Dataset entries
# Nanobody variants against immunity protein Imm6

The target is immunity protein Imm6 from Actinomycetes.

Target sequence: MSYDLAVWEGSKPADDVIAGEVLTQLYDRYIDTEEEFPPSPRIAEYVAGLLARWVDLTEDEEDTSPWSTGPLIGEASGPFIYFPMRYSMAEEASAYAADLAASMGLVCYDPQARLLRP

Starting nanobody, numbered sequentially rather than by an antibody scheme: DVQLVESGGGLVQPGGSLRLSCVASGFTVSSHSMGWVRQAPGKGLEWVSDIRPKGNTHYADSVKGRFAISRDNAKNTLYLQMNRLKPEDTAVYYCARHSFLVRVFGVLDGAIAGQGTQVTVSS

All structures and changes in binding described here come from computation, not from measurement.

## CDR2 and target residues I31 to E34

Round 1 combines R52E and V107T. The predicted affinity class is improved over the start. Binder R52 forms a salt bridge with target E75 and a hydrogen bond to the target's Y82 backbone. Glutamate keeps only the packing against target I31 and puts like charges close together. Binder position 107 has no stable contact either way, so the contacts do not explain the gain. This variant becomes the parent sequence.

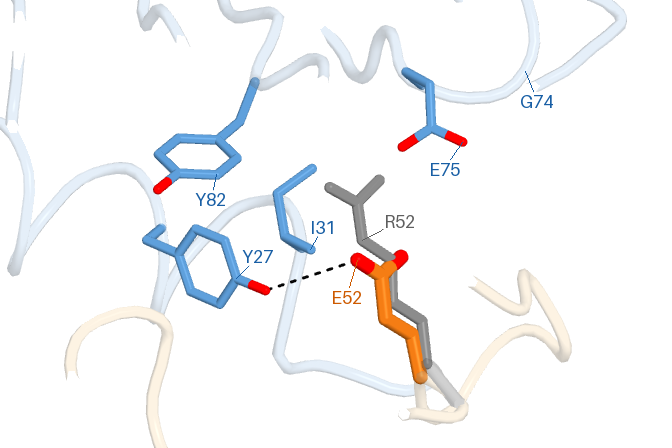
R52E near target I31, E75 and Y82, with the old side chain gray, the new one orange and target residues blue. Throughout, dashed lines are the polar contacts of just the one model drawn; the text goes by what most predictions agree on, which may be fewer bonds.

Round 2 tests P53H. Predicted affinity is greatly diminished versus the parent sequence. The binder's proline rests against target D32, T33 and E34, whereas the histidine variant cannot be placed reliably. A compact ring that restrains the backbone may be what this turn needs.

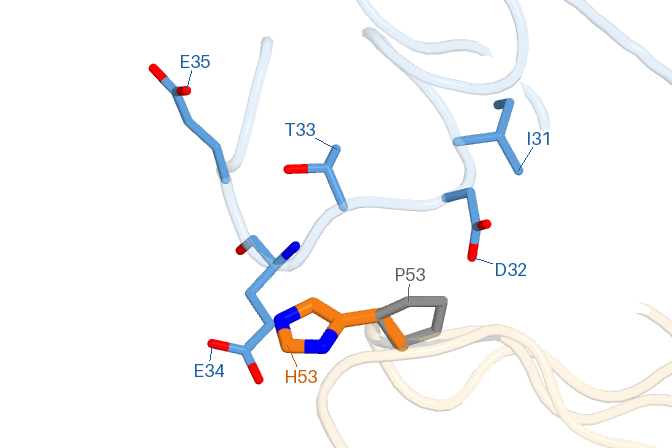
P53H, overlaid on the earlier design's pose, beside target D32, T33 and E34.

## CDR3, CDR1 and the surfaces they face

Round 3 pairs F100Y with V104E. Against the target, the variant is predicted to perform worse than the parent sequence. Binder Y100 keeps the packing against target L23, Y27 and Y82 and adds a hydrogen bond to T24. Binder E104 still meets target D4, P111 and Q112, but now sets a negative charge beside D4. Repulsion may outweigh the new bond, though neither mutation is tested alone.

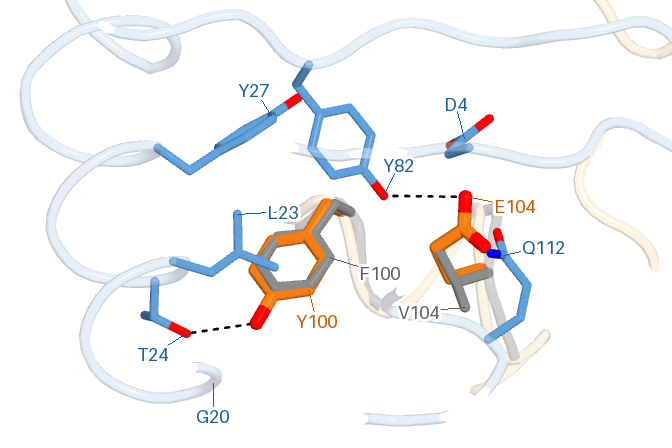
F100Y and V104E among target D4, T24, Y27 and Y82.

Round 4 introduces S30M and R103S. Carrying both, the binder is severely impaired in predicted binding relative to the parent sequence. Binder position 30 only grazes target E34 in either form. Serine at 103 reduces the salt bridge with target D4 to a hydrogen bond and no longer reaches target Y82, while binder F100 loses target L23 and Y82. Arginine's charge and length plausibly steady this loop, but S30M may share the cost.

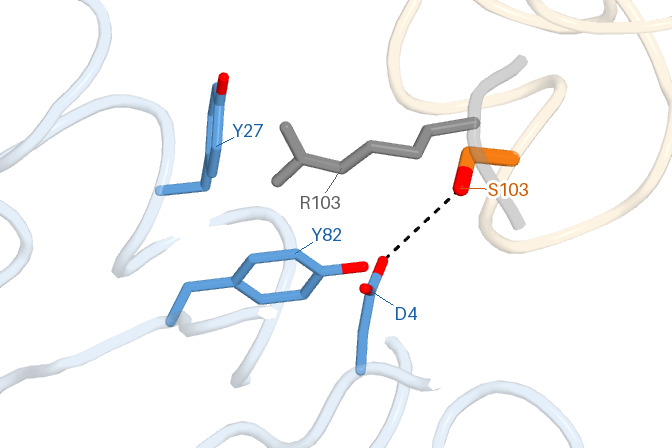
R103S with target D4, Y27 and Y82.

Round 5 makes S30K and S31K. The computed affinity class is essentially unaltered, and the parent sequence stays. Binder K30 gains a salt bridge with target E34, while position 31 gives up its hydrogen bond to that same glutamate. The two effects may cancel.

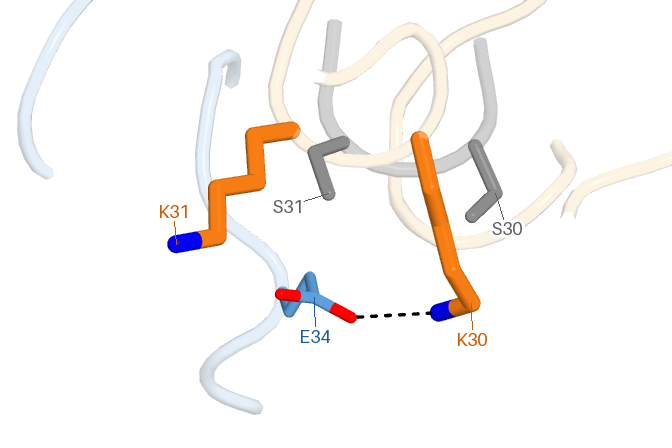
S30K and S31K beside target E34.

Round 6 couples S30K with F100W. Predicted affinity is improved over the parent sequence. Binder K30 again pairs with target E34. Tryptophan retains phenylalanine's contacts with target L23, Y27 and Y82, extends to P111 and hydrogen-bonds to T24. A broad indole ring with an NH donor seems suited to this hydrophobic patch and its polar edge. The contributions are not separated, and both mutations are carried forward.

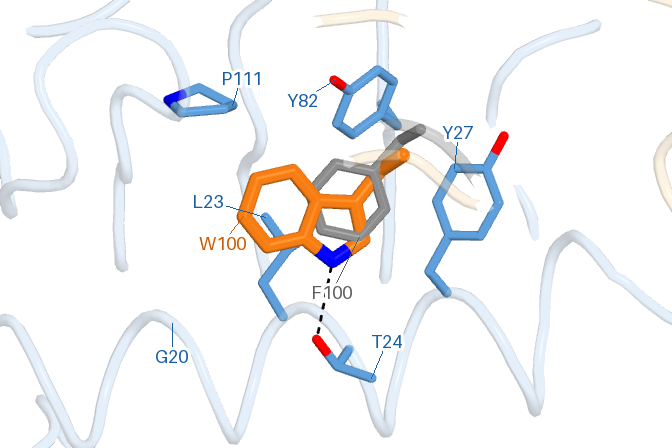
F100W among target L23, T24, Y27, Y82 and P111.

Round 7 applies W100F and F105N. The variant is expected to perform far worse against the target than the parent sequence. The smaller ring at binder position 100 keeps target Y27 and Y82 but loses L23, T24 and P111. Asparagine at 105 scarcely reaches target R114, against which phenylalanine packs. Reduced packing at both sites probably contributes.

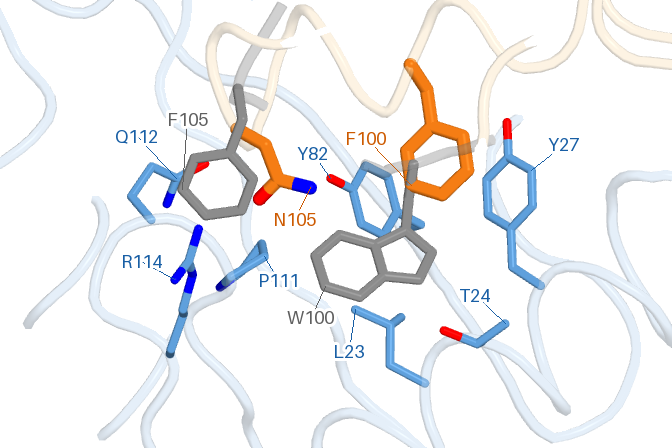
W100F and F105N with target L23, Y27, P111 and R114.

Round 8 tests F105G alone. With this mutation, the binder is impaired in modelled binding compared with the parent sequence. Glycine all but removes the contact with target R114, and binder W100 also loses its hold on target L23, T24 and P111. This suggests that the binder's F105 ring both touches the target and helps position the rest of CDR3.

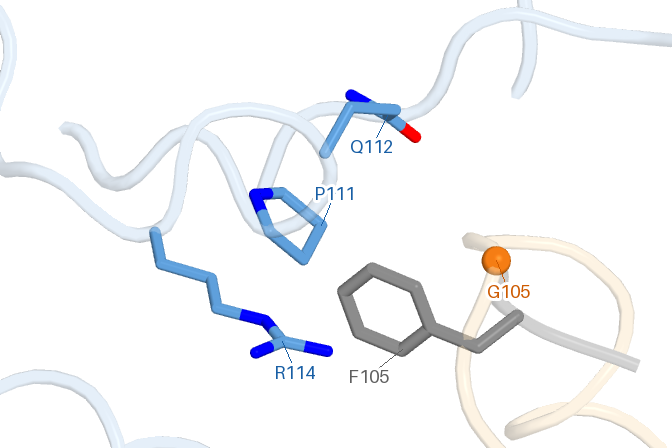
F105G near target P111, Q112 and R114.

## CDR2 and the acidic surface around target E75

- [Exercise goal]: Using the entries above, extract exactly the lines from the one that contains "Starting nanobody, numbered" through the one that contains "Round 2 tests". Do not carry over any pictures.

- [Answer box]:
Starting nanobody, numbered sequentially rather than by an antibody scheme: DVQLVESGGGLVQPGGSLRLSCVASGFTVSSHSMGWVRQAPGKGLEWVSDIRPKGNTHYADSVKGRFAISRDNAKNTLYLQMNRLKPEDTAVYYCARHSFLVRVFGVLDGAIAGQGTQVTVSS

All structures and changes in binding described here come from computation, not from measurement.

## CDR2 and target residues I31 to E34

Round 1 combines R52E and V107T. The predicted affinity class is improved over the start. Binder R52 forms a salt bridge with target E75 and a hydrogen bond to the target's Y82 backbone. Glutamate keeps only the packing against target I31 and puts like charges close together. Binder position 107 has no stable contact either way, so the contacts do not explain the gain. This variant becomes the parent sequence.

R52E near target I31, E75 and Y82, with the old side chain gray, the new one orange and target residues blue. Throughout, dashed lines are the polar contacts of just the one model drawn; the text goes by what most predictions agree on, which may be fewer bonds.

Round 2 tests P53H. Predicted affinity is greatly diminished versus the parent sequence. The binder's proline rests against target D32, T33 and E34, whereas the histidine variant cannot be placed reliably. A compact ring that restrains the backbone may be what this turn needs.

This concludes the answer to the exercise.